Effective Sampling of Random Surfaces by Baby Universe Surgery

TL;DR

This paper introduces a highly efficient algorithm for sampling random surfaces in Monte Carlo simulations, significantly reducing autocorrelation times and enabling larger simulations involving matter fields.

Contribution

The paper presents a novel baby universe surgery algorithm that outperforms standard local flip methods in sampling efficiency for random surfaces.

Findings

Reduces autocorrelation time by three orders of magnitude.

Enables simulation of large random surfaces with matter fields.
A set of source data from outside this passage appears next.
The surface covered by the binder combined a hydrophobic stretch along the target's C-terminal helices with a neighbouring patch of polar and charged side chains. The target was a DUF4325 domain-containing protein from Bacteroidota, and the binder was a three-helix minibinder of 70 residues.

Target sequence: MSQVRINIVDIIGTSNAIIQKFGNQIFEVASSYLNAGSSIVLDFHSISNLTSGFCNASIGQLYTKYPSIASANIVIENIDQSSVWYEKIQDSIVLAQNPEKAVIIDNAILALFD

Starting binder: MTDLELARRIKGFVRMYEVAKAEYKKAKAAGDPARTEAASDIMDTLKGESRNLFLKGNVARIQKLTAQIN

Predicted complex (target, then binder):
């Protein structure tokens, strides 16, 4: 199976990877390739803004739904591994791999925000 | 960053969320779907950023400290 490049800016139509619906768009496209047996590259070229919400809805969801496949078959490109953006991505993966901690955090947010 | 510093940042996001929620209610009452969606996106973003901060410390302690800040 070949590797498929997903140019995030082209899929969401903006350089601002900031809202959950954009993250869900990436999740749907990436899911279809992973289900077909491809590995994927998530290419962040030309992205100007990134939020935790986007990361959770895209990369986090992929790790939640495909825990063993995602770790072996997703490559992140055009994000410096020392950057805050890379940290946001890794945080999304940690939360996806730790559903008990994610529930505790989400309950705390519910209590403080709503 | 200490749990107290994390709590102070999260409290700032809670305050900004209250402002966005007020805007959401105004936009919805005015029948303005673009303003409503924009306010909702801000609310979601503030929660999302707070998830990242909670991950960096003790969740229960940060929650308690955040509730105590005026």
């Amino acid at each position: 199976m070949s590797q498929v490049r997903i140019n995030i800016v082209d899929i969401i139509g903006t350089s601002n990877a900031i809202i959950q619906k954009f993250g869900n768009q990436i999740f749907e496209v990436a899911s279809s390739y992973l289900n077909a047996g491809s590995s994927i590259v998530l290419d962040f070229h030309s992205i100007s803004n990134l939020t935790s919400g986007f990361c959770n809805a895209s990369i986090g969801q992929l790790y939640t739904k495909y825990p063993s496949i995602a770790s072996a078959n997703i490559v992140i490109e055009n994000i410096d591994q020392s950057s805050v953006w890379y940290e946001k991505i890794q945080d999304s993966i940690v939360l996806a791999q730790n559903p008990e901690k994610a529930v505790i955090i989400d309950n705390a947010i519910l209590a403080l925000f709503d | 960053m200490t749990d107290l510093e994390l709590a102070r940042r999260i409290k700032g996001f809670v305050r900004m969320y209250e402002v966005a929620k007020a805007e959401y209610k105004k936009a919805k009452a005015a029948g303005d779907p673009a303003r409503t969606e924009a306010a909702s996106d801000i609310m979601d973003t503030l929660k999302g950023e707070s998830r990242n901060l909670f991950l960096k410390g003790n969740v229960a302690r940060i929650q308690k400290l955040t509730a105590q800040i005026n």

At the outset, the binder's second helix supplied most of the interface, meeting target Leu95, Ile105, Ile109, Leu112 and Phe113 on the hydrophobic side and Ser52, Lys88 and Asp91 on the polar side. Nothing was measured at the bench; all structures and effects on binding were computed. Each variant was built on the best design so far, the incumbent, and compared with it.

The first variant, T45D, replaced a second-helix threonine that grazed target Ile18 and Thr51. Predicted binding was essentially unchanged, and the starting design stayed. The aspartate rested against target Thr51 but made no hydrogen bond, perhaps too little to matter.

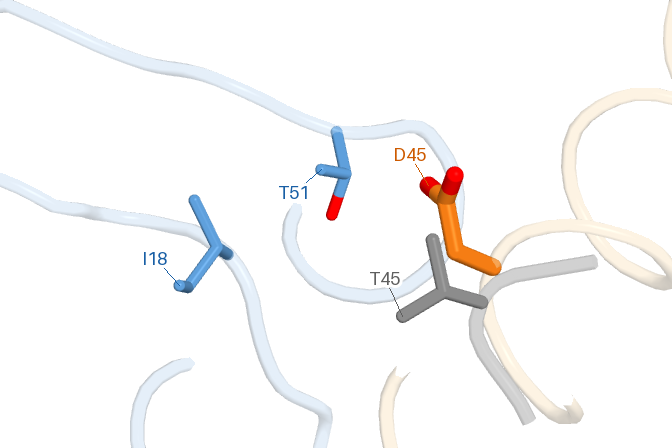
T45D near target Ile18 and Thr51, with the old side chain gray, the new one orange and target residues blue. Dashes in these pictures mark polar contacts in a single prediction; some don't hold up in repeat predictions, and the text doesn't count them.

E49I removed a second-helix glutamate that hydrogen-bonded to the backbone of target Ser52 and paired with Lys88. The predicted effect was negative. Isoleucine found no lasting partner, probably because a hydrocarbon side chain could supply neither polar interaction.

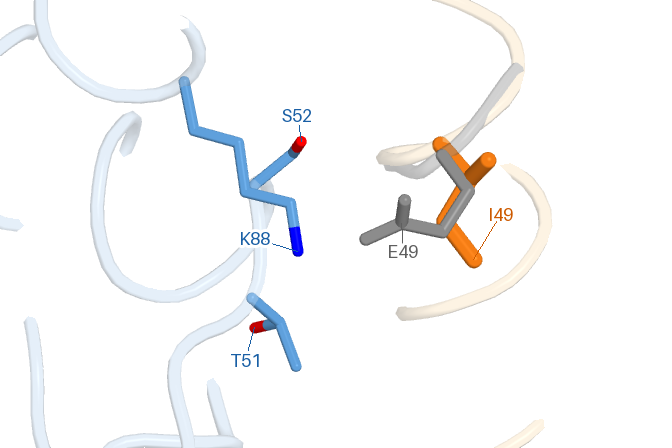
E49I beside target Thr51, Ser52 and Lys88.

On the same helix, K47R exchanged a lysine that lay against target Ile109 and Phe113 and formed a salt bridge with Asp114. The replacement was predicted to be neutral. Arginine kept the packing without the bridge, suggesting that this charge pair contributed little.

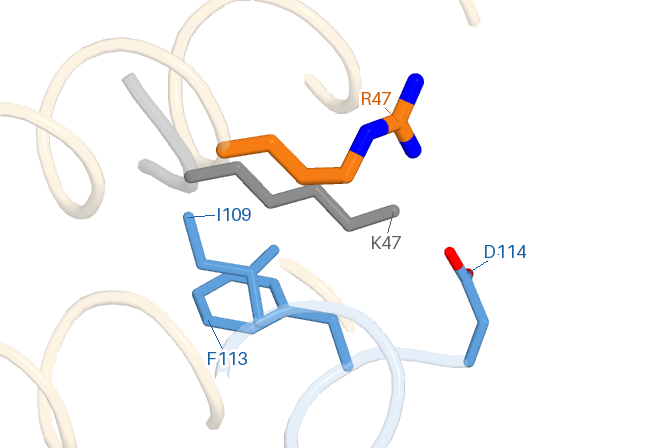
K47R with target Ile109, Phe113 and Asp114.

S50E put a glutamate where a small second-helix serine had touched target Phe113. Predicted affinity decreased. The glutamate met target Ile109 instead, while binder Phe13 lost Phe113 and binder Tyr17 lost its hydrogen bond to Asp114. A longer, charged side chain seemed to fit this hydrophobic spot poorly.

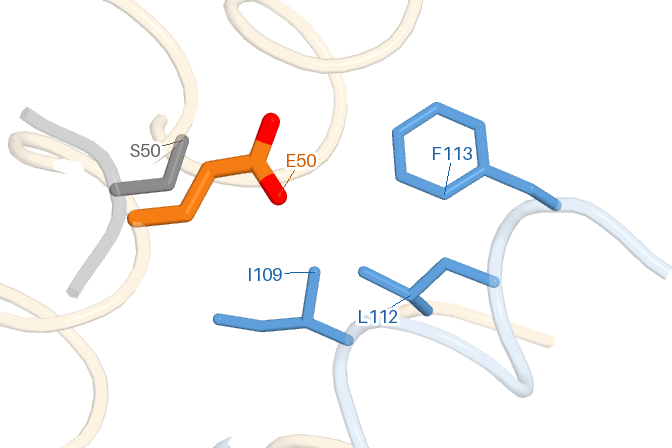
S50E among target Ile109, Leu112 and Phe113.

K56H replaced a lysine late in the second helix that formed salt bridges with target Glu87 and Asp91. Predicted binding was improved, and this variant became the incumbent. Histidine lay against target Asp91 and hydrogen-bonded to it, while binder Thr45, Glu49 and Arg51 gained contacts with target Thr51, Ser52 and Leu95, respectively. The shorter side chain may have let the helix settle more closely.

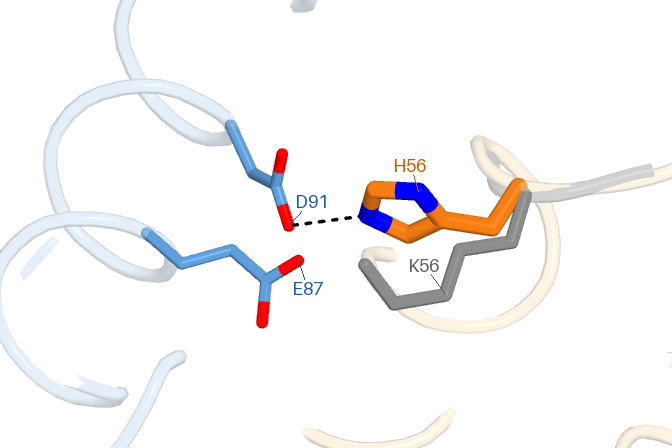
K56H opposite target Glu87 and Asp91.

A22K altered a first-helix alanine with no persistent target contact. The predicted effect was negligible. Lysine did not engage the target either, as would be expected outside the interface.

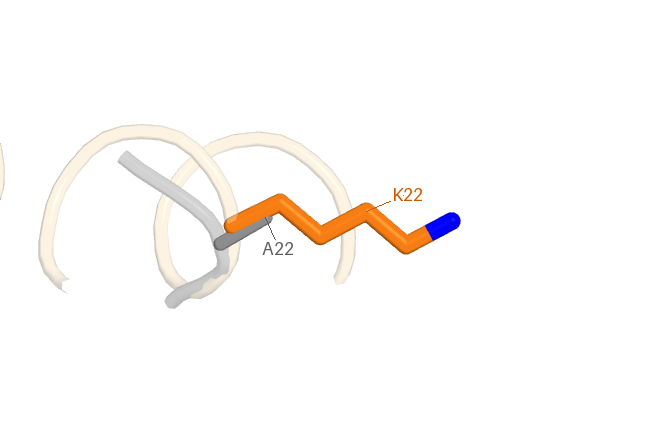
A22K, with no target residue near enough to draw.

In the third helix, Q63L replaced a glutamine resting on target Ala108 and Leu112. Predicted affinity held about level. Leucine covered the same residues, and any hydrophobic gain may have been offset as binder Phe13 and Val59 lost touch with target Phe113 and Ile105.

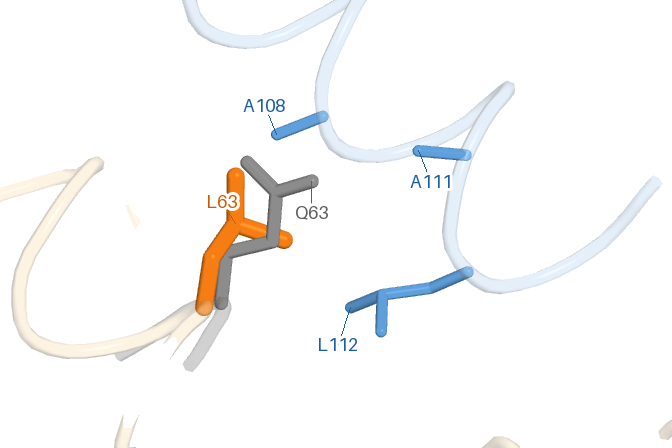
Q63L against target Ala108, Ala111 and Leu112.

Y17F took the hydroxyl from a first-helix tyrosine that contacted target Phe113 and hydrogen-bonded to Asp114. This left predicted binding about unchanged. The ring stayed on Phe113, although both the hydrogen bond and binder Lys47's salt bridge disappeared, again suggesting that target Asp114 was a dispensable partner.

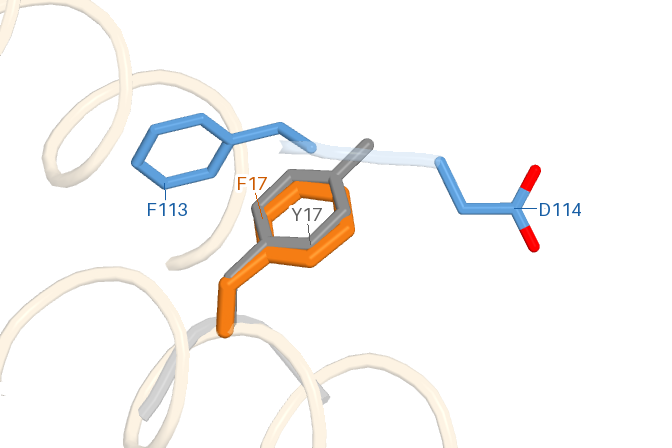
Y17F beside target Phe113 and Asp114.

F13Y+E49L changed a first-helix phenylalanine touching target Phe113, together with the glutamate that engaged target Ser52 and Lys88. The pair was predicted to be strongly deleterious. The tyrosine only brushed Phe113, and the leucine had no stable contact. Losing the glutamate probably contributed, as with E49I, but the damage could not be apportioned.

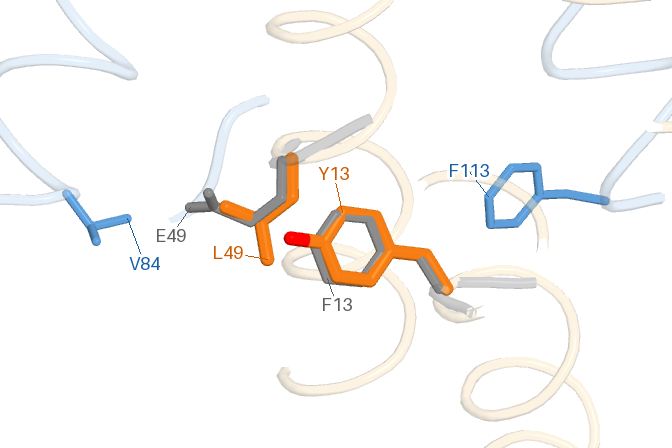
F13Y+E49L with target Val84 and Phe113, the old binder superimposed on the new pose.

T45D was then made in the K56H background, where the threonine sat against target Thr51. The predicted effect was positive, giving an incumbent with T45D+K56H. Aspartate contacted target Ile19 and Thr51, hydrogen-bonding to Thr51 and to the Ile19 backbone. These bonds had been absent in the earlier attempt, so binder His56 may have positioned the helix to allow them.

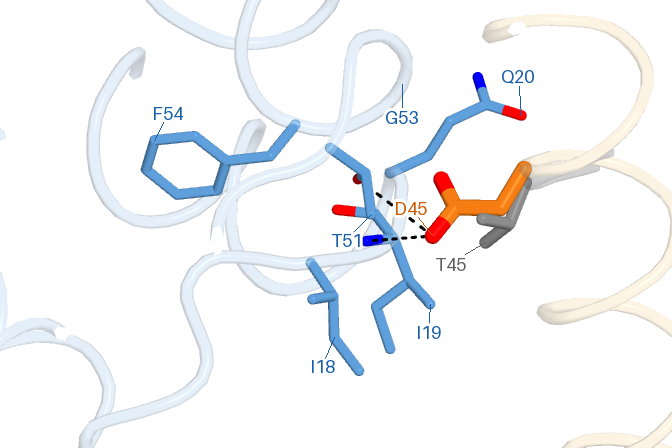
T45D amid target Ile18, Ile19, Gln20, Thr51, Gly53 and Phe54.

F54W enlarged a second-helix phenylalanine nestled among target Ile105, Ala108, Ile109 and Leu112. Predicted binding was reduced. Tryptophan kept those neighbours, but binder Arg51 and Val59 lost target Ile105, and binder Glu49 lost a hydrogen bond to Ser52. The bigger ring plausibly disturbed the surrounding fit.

Demonstrates effectiveness on 2D simplicial gravity with scalar fields.

Abstract

We propose a new, very efficient algorithm for sampling of random surfaces in the Monte Carlo simulations, based on so-called baby universe surgery, i.e. cutting and pasting of baby universes. It drastically reduces slowing down as compared to the standard local flip algorithm, thereby allowing simulations of large random surfaces coupled to matter fields. As an example we investigate the efficiency of the algorithm for 2d simplicial gravity interacting with a one-component free scalar field. The radius of gyration is the slowest mode in the standard local flip/shift algorithm. The use of baby universe surgery decreases the autocorrelation time by three order of magnitude for a random surface of $0.5 \cdot 10^5$ triangles, where it is found to be $\tau_{int} = 150 \pm 31$ sweeps.